Done with the series. My final thoughts:
While I was watching the show, I was simultaneously reading the blow-by-blows at Television Without Pity
to make sure I got all the details right and to find some much-needed levity. The recap of the final episode ended with a description of the final montage and a statement that deserves to be Quoted For the MotherFucking Truth:
It's a love letter to the city from The Wire, though really, you could argue that the entire show was, even the grim, unsavory parts. To truly love something, you have to know its flaws and hope against hope that things can always get better. Sometimes, they actually do.
Here are some other statements to sum up The Wire.
1. Shit always rolls downhill.
2. You can shine a turd and call it gold, but it's still a turd.
3. Spend your entire life playing a game and you won't easily learn how to play anything else.
4. Bureaucrats rise above their level of incompetence.
5. No man is an island.
Ultimately, I think that the real genius of this series is in its pacing. Pretty much every other television show in history has been about getting to the next scene or set piece, trying to cram a movie's worth of story into an hour of screen time with a pretty bow tied on at the end. But because The Wire was focused more on seasons than on episodes, the stories were given thirteen hours apiece to breathe. This allowed for longer and therefore more detailed set-ups in plot and character development. In turn, this led to greater pay-offs on all fronts.
Of course, I'm not saying that every TV show should be done this way. In the hands of lesser showrunners, there would either be too little to carry an audience through those dozen-hour runtimes or too much material to keep from spinning out of control. I wish I knew how David Simon and company did it, but they somehow managed to take hundreds of speaking roles from all walks of life in Baltimore and steer them through so many story threads, all of which were managed and edited with precision until they dovetailed into a perfect whole.
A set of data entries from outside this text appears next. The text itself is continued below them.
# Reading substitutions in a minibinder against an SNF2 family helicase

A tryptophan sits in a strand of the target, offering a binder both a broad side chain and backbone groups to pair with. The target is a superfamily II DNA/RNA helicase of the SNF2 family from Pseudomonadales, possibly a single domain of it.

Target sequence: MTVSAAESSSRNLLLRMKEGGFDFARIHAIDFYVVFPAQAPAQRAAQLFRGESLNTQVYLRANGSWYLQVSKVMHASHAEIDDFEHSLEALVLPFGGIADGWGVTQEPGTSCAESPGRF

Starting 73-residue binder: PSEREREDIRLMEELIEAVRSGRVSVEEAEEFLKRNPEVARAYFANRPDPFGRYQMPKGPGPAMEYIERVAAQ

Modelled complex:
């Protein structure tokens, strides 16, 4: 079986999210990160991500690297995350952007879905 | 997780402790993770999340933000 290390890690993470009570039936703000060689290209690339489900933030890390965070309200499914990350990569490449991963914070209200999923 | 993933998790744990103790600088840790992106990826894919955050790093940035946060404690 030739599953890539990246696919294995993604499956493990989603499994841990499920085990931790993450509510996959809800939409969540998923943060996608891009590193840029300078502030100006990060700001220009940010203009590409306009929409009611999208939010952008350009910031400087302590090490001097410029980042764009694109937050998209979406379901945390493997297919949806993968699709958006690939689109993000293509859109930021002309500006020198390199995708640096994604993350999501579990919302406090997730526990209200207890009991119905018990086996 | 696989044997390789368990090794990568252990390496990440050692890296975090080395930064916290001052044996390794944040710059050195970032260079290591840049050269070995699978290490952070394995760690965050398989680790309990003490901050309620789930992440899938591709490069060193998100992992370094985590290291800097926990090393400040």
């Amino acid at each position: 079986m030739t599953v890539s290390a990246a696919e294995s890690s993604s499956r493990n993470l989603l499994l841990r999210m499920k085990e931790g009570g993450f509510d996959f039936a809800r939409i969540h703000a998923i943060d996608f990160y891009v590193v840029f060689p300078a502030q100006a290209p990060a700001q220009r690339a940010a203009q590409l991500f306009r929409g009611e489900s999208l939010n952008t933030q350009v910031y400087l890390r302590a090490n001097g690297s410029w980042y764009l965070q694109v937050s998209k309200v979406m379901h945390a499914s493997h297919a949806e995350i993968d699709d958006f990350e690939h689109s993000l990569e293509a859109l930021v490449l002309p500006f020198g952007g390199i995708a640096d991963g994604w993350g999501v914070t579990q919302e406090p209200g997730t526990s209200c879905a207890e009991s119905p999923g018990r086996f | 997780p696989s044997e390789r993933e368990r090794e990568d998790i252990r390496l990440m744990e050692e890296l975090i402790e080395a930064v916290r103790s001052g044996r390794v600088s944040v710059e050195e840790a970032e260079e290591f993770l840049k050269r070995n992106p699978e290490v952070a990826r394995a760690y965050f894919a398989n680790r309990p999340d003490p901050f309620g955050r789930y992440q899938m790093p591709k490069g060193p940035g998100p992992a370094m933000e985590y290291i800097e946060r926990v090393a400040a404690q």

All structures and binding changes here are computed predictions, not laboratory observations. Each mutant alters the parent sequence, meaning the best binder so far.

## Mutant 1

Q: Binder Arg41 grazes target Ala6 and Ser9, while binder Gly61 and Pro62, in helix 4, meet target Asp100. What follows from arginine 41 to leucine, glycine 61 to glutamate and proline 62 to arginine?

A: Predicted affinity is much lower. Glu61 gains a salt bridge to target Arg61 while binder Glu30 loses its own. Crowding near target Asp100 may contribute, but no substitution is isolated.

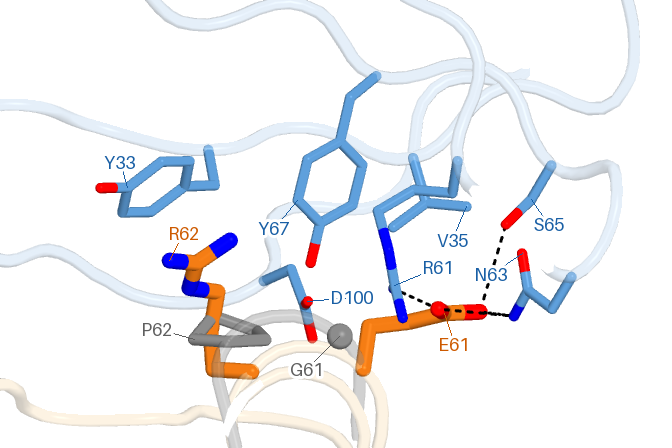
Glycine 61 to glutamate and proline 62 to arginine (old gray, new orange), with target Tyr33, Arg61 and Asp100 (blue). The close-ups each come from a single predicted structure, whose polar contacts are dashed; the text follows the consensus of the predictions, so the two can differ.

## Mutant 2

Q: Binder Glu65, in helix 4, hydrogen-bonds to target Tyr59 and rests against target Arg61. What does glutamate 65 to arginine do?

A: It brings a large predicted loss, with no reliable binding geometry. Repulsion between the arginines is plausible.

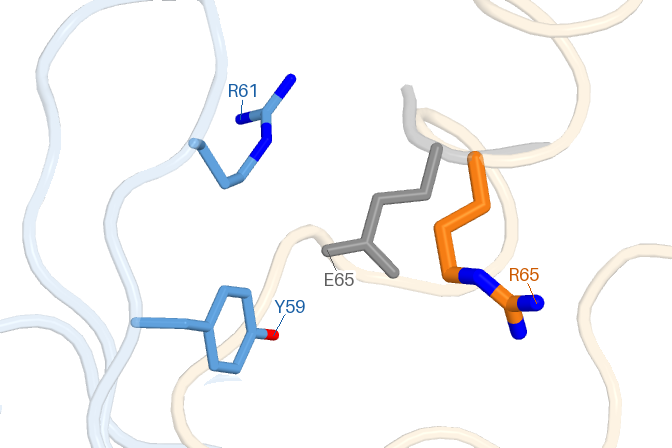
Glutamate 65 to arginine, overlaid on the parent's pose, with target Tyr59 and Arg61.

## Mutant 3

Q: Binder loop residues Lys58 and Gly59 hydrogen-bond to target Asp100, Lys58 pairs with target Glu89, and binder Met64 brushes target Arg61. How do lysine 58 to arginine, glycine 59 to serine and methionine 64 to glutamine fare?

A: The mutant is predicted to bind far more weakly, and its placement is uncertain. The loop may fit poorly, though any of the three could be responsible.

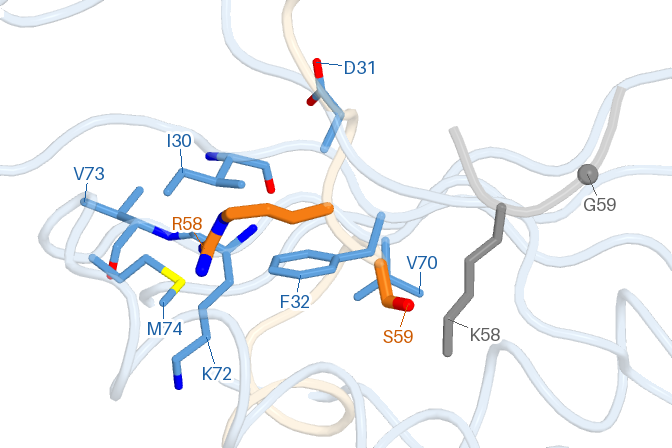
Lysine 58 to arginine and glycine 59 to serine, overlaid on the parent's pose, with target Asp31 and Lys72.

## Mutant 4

The only major caveat, in my mind, is the newspaper storyline in season 5. In a series filled with weaving plotlines moved forward by characters who were morally ambiguous, flawed and easy to root for and/or sociopaths who were deeply enjoyable to watch, it was painful to sit through a storyline comprised of characters portrayed in such one-dimensional, black and white terms.
Still, I don't regret a minute that I spent watching this show. The ride wasn't always easy, but it was a trip worth making.